The Conference Board's closely watched index of consumer sentiment registered a 7-point jump in May to 76.2, a level not seen since February 2008. The increase suggests that consumers have put worries about budget cuts and the partisan standoff in Washington behind them, said Lynn Franco, an economist at the business research group.
"Back-to-back monthly gains suggest that consumer confidence is on the mend and may be regaining the traction it lost due to the fiscal cliff, payroll-tax hike and sequester [spending cuts]," she said.
One reason consumers are feeling better is huge gains in house prices in the past year. In a separate survey, Standard & Poor's Corp. reported Tuesday that price gains in the top 20 U.S. metropolitan areas accelerated to nearly 11 percent over the past year, led by gains of more than 20 percent in formerly depressed markets such as Phoenix and San Francisco.
The U.S. has not seen double-digit home price gains since the height of the housing bubble in 2006.

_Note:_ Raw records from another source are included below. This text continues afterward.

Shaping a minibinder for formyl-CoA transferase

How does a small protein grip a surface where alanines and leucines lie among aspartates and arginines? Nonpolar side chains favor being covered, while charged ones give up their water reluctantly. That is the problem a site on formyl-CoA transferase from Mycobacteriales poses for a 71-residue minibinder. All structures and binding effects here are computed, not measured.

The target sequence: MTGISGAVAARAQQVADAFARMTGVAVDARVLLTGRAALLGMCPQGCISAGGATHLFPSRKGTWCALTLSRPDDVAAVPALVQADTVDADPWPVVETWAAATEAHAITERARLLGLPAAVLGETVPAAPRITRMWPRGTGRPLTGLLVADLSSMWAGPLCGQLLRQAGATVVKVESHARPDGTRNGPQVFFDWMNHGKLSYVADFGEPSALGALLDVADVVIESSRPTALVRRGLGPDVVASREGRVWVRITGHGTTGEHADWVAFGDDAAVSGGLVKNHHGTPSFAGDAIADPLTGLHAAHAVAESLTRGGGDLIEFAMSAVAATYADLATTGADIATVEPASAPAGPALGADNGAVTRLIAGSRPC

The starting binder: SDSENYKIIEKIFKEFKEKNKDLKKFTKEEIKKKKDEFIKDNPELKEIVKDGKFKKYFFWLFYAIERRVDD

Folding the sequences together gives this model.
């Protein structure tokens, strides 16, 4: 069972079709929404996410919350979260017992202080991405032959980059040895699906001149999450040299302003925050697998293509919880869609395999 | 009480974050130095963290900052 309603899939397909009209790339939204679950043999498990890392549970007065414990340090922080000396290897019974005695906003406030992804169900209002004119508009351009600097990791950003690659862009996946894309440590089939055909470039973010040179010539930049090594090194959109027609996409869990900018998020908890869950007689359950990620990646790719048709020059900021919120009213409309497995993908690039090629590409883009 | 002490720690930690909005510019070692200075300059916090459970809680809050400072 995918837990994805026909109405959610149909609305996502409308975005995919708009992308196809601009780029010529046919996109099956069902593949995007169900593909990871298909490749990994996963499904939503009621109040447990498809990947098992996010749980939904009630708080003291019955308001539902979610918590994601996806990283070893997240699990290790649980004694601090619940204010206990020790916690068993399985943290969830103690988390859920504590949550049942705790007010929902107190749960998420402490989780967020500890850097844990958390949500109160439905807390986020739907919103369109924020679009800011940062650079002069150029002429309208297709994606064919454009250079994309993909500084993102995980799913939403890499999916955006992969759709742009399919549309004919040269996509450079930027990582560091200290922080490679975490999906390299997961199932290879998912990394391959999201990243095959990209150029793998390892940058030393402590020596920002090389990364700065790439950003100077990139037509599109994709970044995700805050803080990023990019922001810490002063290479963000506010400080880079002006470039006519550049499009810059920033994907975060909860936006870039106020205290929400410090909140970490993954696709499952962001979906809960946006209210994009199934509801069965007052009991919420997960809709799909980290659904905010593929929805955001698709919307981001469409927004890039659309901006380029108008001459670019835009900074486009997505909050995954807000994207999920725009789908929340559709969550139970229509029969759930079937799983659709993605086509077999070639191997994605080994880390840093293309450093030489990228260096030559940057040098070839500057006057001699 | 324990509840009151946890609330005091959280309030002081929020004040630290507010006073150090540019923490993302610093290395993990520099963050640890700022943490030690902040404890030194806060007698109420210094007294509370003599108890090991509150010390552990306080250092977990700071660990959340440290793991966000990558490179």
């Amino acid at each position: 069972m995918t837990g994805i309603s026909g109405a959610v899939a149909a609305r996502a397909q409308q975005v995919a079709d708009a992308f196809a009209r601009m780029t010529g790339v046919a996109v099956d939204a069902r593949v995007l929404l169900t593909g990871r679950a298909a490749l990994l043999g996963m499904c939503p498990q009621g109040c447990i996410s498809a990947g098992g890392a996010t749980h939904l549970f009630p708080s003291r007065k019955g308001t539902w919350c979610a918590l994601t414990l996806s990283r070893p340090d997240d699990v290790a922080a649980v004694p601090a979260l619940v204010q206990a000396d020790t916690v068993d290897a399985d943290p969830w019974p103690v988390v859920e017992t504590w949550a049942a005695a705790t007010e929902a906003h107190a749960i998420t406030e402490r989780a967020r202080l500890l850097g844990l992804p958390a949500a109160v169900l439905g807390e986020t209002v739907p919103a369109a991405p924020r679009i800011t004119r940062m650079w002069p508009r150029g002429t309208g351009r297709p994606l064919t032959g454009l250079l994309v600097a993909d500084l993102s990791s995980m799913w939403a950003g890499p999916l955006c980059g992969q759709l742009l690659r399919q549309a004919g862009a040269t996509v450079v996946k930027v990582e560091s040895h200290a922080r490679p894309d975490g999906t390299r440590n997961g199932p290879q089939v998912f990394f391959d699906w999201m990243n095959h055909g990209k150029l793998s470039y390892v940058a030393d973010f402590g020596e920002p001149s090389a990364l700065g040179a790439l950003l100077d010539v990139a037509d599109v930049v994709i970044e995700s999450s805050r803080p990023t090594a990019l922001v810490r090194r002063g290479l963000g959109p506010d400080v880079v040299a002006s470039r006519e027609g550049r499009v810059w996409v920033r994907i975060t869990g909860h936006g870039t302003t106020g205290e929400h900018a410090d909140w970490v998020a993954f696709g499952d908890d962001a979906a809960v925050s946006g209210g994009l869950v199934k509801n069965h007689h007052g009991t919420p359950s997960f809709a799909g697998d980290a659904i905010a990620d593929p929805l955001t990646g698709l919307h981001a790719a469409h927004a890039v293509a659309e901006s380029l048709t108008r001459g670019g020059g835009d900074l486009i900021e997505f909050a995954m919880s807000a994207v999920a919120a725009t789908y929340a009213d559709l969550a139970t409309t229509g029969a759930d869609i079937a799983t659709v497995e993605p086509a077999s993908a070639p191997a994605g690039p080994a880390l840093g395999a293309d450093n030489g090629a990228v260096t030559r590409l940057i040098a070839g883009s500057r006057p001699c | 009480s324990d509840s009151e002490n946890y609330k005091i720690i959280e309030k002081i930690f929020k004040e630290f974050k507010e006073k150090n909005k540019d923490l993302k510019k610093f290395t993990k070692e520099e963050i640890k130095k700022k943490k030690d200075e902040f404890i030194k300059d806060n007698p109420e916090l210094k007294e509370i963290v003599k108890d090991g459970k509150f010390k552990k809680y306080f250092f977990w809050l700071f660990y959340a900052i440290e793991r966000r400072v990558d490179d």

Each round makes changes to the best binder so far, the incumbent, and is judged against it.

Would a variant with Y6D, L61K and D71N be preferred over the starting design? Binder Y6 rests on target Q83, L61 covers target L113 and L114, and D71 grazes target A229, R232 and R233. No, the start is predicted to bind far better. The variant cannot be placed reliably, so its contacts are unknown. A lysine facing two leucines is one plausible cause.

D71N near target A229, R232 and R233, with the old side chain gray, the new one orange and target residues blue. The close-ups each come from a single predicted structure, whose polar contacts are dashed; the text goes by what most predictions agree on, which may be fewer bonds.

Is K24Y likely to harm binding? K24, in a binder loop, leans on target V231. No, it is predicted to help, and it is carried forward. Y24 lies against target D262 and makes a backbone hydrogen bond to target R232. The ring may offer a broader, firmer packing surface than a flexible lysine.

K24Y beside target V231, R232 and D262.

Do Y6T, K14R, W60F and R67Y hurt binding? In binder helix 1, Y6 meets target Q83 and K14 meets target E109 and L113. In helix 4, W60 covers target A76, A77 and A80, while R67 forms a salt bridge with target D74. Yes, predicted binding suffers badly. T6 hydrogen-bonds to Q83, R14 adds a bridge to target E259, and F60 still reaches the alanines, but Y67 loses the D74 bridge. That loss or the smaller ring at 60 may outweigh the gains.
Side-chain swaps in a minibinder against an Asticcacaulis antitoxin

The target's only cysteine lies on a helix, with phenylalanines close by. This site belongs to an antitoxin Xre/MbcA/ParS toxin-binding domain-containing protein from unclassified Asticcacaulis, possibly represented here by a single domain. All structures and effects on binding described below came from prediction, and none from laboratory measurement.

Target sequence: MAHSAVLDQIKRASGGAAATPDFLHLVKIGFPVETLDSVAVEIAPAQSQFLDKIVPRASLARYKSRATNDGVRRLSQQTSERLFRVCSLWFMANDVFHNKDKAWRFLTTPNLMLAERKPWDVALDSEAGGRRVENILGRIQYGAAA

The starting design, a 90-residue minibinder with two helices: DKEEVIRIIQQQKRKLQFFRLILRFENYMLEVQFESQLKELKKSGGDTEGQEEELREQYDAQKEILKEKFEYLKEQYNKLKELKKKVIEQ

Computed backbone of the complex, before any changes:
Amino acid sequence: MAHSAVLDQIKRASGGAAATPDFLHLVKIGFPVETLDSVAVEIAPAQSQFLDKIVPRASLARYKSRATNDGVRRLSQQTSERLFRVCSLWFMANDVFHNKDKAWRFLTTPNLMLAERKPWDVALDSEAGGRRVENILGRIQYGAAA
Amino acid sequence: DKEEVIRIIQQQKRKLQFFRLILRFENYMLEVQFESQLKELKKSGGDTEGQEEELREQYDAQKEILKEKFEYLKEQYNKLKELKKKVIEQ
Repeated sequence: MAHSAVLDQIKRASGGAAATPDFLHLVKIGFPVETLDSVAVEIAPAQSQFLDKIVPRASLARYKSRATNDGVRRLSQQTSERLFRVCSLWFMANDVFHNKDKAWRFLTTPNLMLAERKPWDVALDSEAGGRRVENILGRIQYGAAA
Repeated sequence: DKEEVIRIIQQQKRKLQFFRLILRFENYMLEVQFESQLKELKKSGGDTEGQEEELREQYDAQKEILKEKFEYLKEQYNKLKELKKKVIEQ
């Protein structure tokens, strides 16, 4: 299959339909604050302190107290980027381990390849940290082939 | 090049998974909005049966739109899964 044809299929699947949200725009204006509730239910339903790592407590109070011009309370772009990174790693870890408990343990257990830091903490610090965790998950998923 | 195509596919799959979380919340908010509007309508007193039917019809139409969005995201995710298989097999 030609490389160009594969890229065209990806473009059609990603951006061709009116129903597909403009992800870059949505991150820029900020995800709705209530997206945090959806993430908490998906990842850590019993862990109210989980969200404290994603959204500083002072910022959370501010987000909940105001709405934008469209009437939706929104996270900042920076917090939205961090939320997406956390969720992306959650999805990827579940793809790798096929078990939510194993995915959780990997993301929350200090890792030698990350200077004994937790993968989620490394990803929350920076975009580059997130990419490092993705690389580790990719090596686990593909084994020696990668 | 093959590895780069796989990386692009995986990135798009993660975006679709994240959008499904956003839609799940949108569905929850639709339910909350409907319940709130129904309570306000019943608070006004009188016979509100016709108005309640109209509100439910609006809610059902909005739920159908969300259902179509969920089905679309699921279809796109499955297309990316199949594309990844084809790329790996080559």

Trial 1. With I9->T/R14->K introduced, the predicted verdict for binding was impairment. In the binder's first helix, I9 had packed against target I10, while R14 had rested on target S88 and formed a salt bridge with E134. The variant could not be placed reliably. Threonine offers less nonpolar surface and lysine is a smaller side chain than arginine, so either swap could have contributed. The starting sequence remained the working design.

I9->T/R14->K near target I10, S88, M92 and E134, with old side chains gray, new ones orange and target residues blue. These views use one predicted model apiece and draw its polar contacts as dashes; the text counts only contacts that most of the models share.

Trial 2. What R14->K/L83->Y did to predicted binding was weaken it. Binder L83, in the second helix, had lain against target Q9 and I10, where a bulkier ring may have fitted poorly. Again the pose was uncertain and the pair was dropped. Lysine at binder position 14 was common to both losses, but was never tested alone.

The combination of improving confidence and rising home prices spurred a strong rally in the stock market Tuesday. The Dow Jones Industrial Average surged more than 200 points in morning trading but settled back by the end of the day and finished up 106.29 points, or 0.69 percent, at 15,409.39.
The broader S&P 500 index rose 10.46 points, or 0.63 percent, to 1,660.06. The Nasdaq composite index climbed 29.74 points, or 0.86 percent, to 3,488.89. The Dow has advanced 17.6 percent this year and the S&P 500 index is 16.4 percent higher as investors have piled into stocks.
On the housing front, the S&P/Case-Shiller price index for March "was the strongest in years," said Patrick Newport, an economist at IHS Global Insight, noting that prices were up for four months in a row in all 20 major U.S. cities, and 12 cities posted double-digit gains. He attributed the resurgence to a shortage of homes nationwide as few have been built in the past five years because of a historic collapse in housing construction after the 2008 financial crisis.
"As prices go up, more homeowners will list their homes, which will reduce the shortages somewhat. Eliminating the shortage, however, will require new construction," he said. IHS predicts an upsurge in building as the jump in prices makes home sales more profitable for developers.
"This house price appreciation is an important tailwind for the recovery," said Harm Bandholz, an economist at UniCredit Research. For consumers, it lifts spirits and buying power through a "wealth effect" and prompts them to spend more, he said.
Consumer spending powers more than two-thirds of economic activity in the U.S. A sustained 10 percent rise in house prices this year could increase economic growth by a half percentage point because of a broad rise in consumer spending, Mr. Bandholz said.
Moreover, it helps heavily indebted homeowners recover from deep losses during the recession, as millions are lifted out of "underwater" status and start to accumulate equity again, he said.
Average home prices remain down nearly 30 percent from their peak, however, and are at 2003 levels in most parts of the country, according to S&P.
Builders are responding to the supply shortage by ramping up construction. Applications for building permits rose in April to the highest level in nearly five years. The supply of available homes jumped in April but was still 14 percent below its level a year earlier.
The strong U.S. economic news on multiple fronts contributed to gains in stock markets around the globe Tuesday.
In Europe, Britain's FTSE 100, which was closed for a public holiday Monday, rose 1.6 percent to close at 6,762.01. Germany's DAX advanced 1.2 percent to 8,480.87, while France's CAC-40 rose 1.4 percent to 4,050.56.
In commodities trading, the price of oil rose 86 cents, or 0.9 percent, to $95.01. Gold fell $7.70, or 0.6 percent, to $1,378.90 an ounce. The dollar rose against the euro and the Japanese yen.